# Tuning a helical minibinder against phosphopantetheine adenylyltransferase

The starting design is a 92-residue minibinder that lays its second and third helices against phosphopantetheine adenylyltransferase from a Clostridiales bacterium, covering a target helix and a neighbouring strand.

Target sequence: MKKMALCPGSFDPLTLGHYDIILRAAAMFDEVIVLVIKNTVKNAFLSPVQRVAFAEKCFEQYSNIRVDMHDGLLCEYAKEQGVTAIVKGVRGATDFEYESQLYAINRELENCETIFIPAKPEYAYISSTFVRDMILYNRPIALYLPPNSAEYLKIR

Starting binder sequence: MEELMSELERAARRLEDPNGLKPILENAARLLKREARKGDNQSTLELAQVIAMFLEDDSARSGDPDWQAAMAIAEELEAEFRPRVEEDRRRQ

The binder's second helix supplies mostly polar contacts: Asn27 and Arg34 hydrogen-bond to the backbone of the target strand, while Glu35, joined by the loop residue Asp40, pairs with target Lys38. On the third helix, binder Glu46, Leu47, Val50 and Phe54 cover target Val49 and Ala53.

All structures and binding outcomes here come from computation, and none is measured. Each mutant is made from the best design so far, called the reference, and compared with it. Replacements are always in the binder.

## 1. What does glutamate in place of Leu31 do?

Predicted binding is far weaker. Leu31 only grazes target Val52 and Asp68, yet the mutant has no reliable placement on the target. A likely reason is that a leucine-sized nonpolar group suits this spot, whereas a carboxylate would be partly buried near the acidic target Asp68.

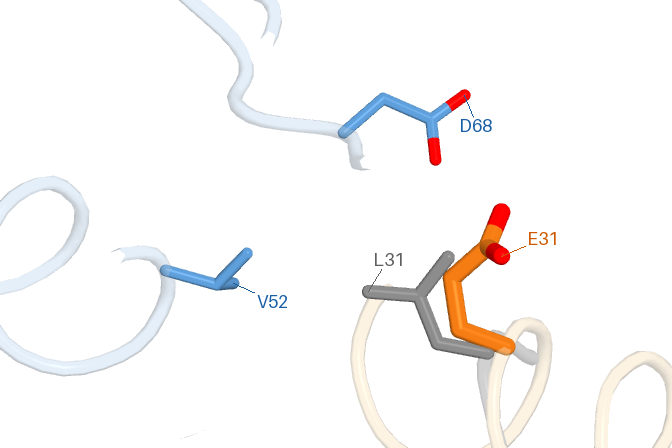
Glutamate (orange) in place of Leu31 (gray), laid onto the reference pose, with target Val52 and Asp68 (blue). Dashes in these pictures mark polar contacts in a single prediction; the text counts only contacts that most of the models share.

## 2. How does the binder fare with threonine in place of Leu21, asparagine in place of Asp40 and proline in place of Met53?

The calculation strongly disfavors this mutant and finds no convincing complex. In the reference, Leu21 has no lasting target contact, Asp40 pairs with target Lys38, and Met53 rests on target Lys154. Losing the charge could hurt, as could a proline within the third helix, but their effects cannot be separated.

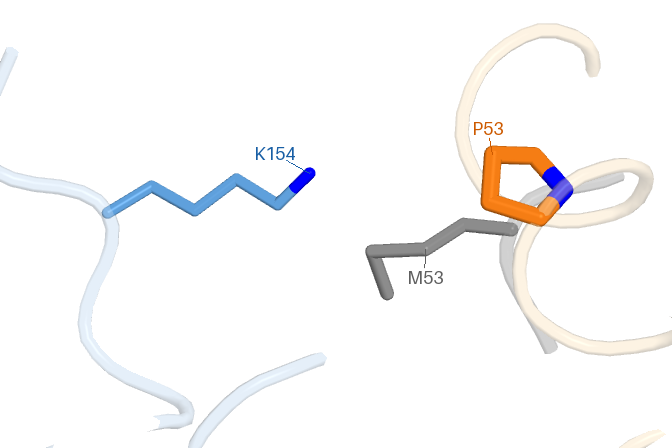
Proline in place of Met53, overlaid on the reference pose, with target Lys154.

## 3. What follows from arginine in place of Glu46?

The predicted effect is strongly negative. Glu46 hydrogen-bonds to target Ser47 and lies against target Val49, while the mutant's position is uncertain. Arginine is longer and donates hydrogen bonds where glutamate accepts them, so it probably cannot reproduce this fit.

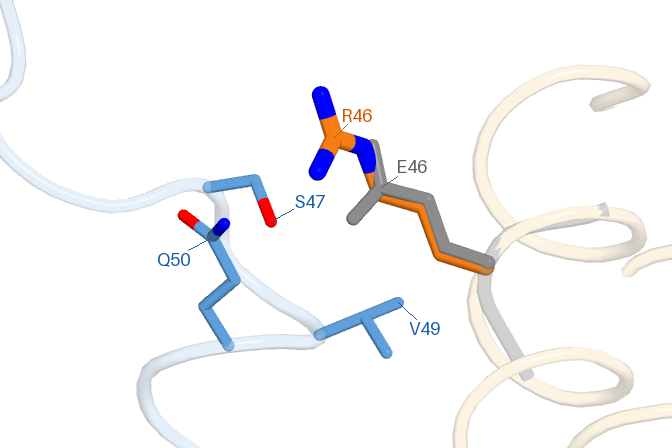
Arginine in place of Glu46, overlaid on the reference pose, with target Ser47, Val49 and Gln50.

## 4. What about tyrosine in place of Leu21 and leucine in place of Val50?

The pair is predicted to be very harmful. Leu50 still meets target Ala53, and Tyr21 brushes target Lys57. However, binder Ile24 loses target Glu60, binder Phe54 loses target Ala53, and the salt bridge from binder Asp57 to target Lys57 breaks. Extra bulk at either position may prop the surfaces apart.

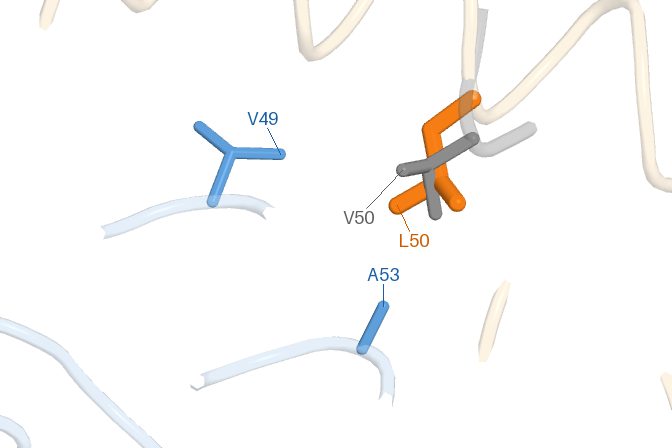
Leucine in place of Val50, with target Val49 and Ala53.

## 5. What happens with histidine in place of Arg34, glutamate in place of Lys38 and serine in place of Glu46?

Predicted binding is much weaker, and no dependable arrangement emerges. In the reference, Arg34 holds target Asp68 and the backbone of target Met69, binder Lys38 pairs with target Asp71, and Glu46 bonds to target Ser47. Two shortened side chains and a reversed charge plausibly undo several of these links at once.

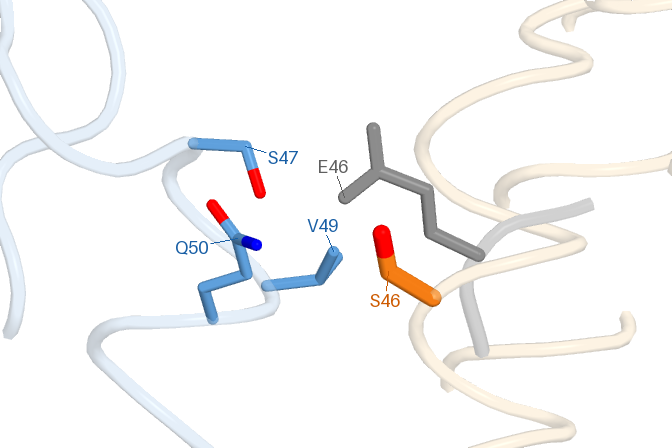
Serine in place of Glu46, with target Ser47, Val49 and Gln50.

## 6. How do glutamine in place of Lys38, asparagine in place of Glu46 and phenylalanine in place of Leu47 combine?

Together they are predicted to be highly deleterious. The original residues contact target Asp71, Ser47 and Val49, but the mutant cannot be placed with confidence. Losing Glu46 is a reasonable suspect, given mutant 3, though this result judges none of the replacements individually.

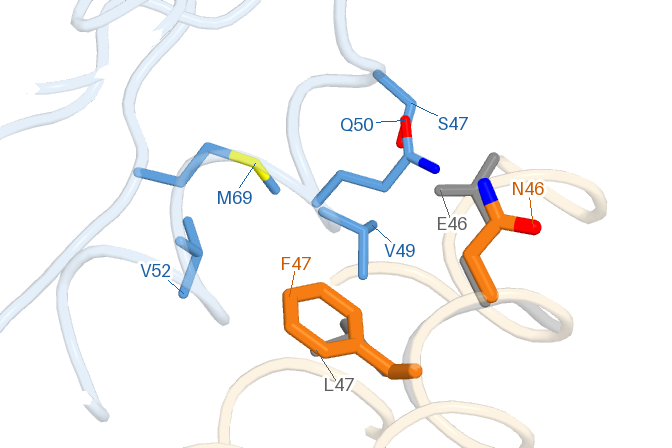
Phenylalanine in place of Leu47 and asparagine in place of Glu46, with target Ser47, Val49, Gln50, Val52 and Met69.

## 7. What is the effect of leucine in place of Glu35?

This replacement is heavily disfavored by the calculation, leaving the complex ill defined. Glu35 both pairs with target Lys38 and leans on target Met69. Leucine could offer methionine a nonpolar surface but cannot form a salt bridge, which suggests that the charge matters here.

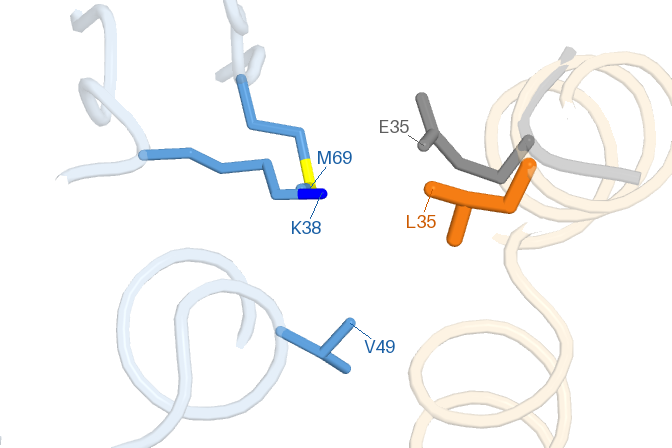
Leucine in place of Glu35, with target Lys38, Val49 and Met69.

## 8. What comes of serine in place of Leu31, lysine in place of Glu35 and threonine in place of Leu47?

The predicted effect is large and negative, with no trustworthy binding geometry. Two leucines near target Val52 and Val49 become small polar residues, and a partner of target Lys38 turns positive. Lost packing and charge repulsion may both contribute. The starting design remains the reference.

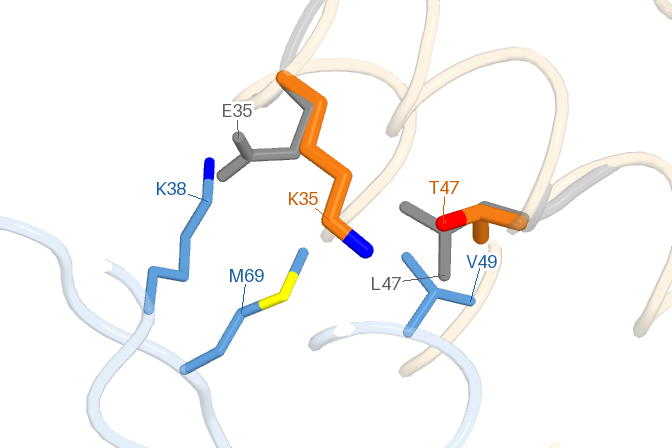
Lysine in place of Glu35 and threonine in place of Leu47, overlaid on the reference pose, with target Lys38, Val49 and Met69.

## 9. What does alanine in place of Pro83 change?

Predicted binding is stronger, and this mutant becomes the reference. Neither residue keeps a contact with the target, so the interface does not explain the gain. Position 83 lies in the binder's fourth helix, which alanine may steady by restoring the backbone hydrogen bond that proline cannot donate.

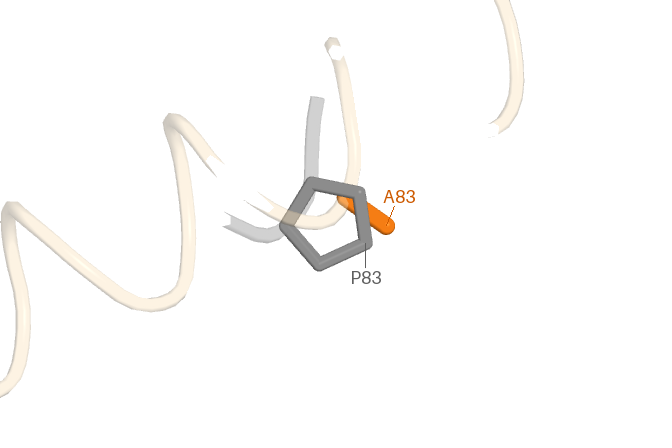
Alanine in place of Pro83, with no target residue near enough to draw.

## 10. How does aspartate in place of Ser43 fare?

:::::

Task:
Transcribe, word for word, the data above from its first line through the line with "The binder's second", and include nothing else.

Answer for the task:
# Tuning a helical minibinder against phosphopantetheine adenylyltransferase

The starting design is a 92-residue minibinder that lays its second and third helices against phosphopantetheine adenylyltransferase from a Clostridiales bacterium, covering a target helix and a neighbouring strand.

Target sequence: MKKMALCPGSFDPLTLGHYDIILRAAAMFDEVIVLVIKNTVKNAFLSPVQRVAFAEKCFEQYSNIRVDMHDGLLCEYAKEQGVTAIVKGVRGATDFEYESQLYAINRELENCETIFIPAKPEYAYISSTFVRDMILYNRPIALYLPPNSAEYLKIR

Starting binder sequence: MEELMSELERAARRLEDPNGLKPILENAARLLKREARKGDNQSTLELAQVIAMFLEDDSARSGDPDWQAAMAIAEELEAEFRPRVEEDRRRQ

The binder's second helix supplies mostly polar contacts: Asn27 and Arg34 hydrogen-bond to the backbone of the target strand, while Glu35, joined by the loop residue Asp40, pairs with target Lys38. On the third helix, binder Glu46, Leu47, Val50 and Phe54 cover target Val49 and Ala53.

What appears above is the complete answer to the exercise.